The bill likely would create administrative costs for LEO in the form of rule promulgation (or amending the existing administrative code for Youth Employment Standards), review of deviation requests, and enforcement of the updated rules, which could require LEO's assistance in conjunction with the Attorney General.

 

Amending the existing administrative code to conform with the language of the bill would be a cost that LEO likely could absorb. Currently, LEO can issue deviations, but because the language of the bill is more restrictive than current statutory language, it is likely more deviations would be requested. It is possible that LEO would need one, or several, additional full-time equivalents (FTEs) to cover the cost of increased deviation requests.

 

The bill would have an indeterminate but likely negative fiscal impact on the State and local governments related to enforcement. New felony arrests and convictions under the bill could increase resource demands on law enforcement, court systems, community supervision, jails,


and correctional facilities; however, it is unknown how many people would be prosecuted under provisions of the bill. The average cost to State government for felony probation supervision is approximately $5,600 per probationer per year. For any increase in prison intakes the average annual cost of housing a prisoner in a State correctional facility is an estimated $48,700. Per diem rates range from $100 to $431 per day (average per diem is $135), depending on the security level of the facility. Any associated increase in fine revenue would increase funding to public libraries.

 

Alternatively, the bill likely would create revenue to the General Fund in the form of increased fines for violations of the Act. Fine amounts would be substantially increased, particularly for repeated violations.

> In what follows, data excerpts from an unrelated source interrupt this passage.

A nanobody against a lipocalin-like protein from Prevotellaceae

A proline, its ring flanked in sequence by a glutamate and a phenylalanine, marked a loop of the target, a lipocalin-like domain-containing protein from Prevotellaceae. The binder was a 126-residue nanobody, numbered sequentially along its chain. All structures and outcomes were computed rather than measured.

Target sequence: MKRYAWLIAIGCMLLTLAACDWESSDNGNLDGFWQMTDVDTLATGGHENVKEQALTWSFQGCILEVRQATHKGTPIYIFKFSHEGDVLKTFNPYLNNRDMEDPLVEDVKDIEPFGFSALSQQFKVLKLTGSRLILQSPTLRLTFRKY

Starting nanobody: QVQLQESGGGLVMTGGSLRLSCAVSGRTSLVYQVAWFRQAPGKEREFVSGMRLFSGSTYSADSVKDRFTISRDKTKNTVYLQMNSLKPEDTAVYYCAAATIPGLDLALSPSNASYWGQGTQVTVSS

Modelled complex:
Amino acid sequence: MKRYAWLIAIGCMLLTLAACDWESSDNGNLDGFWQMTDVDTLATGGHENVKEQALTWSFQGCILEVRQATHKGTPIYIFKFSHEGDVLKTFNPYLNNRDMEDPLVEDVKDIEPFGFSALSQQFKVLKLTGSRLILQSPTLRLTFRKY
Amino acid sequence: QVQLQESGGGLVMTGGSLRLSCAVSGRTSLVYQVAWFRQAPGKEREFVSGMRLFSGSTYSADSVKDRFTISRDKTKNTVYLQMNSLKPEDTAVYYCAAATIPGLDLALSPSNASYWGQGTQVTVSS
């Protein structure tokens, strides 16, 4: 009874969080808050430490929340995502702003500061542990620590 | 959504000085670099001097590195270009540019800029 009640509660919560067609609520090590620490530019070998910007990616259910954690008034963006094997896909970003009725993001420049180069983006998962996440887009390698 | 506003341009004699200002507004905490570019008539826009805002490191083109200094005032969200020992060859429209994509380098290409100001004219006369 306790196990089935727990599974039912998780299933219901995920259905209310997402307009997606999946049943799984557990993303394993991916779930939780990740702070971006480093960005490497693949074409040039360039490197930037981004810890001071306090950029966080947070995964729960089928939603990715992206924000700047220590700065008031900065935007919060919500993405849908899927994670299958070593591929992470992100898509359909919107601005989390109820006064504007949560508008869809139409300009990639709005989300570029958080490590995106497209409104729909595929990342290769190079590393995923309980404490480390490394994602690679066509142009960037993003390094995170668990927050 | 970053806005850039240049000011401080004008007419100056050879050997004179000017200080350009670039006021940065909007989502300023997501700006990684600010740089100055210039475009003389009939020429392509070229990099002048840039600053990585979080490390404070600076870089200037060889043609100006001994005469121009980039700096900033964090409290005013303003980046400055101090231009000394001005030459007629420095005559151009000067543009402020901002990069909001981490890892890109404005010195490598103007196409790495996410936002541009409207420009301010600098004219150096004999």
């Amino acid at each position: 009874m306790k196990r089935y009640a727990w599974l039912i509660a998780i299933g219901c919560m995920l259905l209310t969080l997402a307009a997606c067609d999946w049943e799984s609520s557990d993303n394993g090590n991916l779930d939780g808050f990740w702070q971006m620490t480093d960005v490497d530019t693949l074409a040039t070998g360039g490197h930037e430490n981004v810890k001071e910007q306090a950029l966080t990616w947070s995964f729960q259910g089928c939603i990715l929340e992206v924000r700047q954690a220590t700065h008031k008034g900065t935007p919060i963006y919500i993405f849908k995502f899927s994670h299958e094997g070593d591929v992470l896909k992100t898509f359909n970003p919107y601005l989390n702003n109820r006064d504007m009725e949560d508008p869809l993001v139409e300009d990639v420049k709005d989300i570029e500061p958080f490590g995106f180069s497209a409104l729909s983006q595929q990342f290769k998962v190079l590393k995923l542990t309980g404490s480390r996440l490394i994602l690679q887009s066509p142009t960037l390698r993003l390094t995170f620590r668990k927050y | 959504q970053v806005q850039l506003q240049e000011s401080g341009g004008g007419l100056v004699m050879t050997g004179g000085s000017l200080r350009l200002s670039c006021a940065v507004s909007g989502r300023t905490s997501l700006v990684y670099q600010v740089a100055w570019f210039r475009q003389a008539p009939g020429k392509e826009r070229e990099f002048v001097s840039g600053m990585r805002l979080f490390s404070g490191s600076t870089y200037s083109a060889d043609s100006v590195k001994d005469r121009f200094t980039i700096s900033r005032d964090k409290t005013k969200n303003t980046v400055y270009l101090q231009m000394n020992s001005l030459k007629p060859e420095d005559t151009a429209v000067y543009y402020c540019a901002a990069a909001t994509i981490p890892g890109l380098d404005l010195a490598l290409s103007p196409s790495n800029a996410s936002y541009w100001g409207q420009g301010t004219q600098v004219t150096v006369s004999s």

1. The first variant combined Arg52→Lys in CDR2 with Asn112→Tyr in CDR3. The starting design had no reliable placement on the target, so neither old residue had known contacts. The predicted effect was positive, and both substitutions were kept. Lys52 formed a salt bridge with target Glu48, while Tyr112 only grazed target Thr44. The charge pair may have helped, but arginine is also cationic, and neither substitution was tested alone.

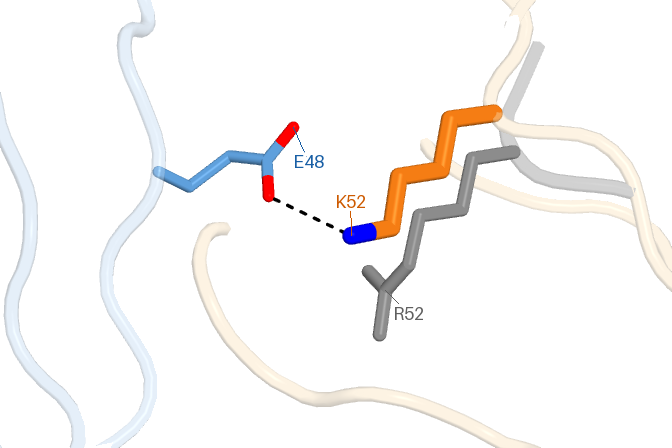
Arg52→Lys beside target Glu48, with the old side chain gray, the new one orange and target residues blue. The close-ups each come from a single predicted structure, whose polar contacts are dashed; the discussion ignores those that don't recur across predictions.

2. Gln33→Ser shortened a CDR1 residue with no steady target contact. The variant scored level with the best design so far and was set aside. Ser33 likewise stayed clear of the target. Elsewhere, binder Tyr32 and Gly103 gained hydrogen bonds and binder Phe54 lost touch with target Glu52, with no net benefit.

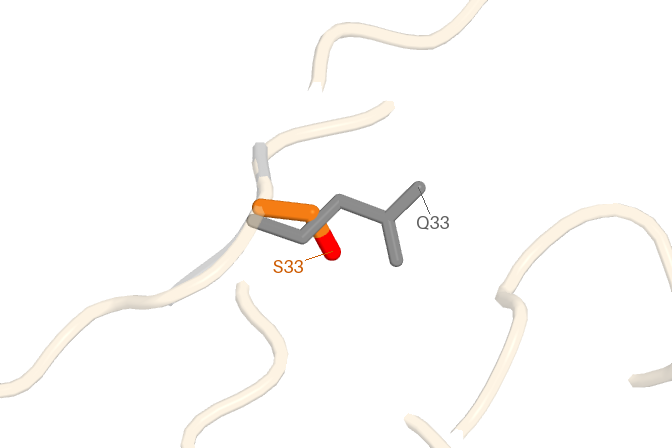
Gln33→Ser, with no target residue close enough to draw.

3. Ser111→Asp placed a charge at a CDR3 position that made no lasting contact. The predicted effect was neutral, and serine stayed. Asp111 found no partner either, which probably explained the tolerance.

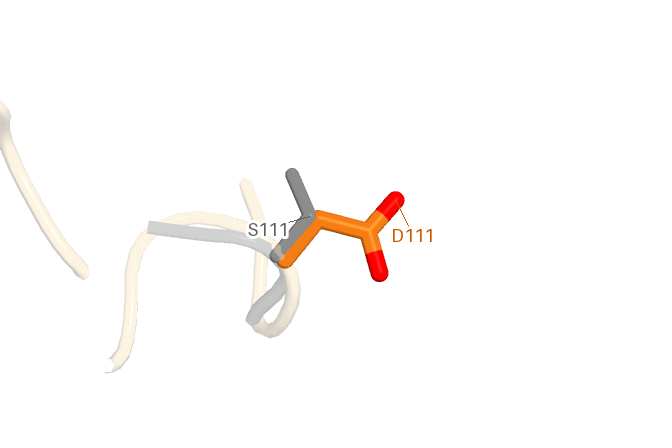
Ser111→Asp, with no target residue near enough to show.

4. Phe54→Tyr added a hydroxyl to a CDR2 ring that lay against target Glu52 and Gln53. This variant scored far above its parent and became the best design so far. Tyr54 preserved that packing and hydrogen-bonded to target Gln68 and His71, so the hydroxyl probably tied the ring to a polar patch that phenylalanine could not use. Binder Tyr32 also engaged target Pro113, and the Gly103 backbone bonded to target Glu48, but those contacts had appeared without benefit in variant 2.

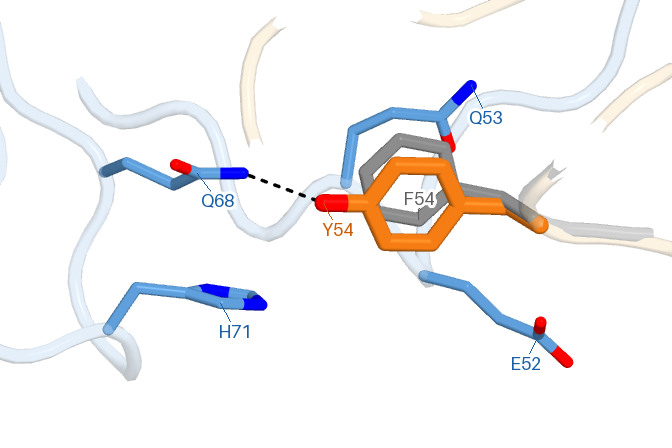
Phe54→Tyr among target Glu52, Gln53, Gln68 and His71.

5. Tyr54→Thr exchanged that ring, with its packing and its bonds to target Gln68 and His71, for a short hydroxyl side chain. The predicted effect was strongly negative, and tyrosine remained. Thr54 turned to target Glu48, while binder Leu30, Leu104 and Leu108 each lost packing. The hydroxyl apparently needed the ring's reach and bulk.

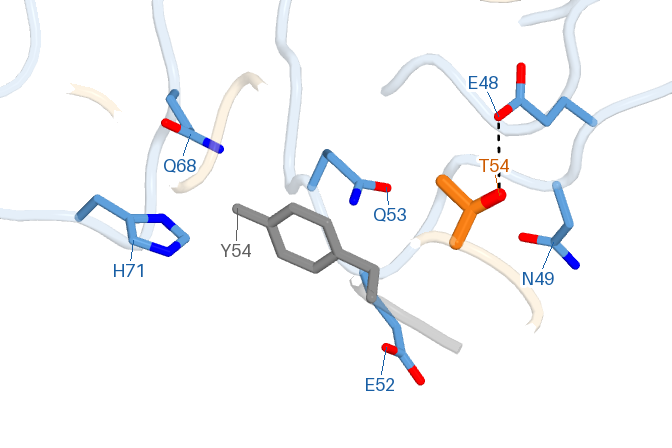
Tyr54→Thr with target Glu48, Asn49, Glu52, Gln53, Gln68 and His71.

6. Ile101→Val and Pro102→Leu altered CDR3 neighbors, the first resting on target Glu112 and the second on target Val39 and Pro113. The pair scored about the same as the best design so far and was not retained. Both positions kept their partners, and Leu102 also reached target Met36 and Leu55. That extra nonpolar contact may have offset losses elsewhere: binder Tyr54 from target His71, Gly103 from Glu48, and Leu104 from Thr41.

The amount of this revenue is indeterminate.

 

Fiscal Analyst: Joe Carrasco, Jr.

Michael Siracuse

This analysis was prepared by nonpartisan Senate staff for use by the Senate in its deliberations and does not constitute an official statement of legislative intent.

 



[1] Section 12a specifies that a minor may not be employed in an occupation that involves a cash transaction subject to the Act after sunset or 8 PM, whichever is earlier, at a fixed location unless in the presence of an adult who works at or owns the establishment.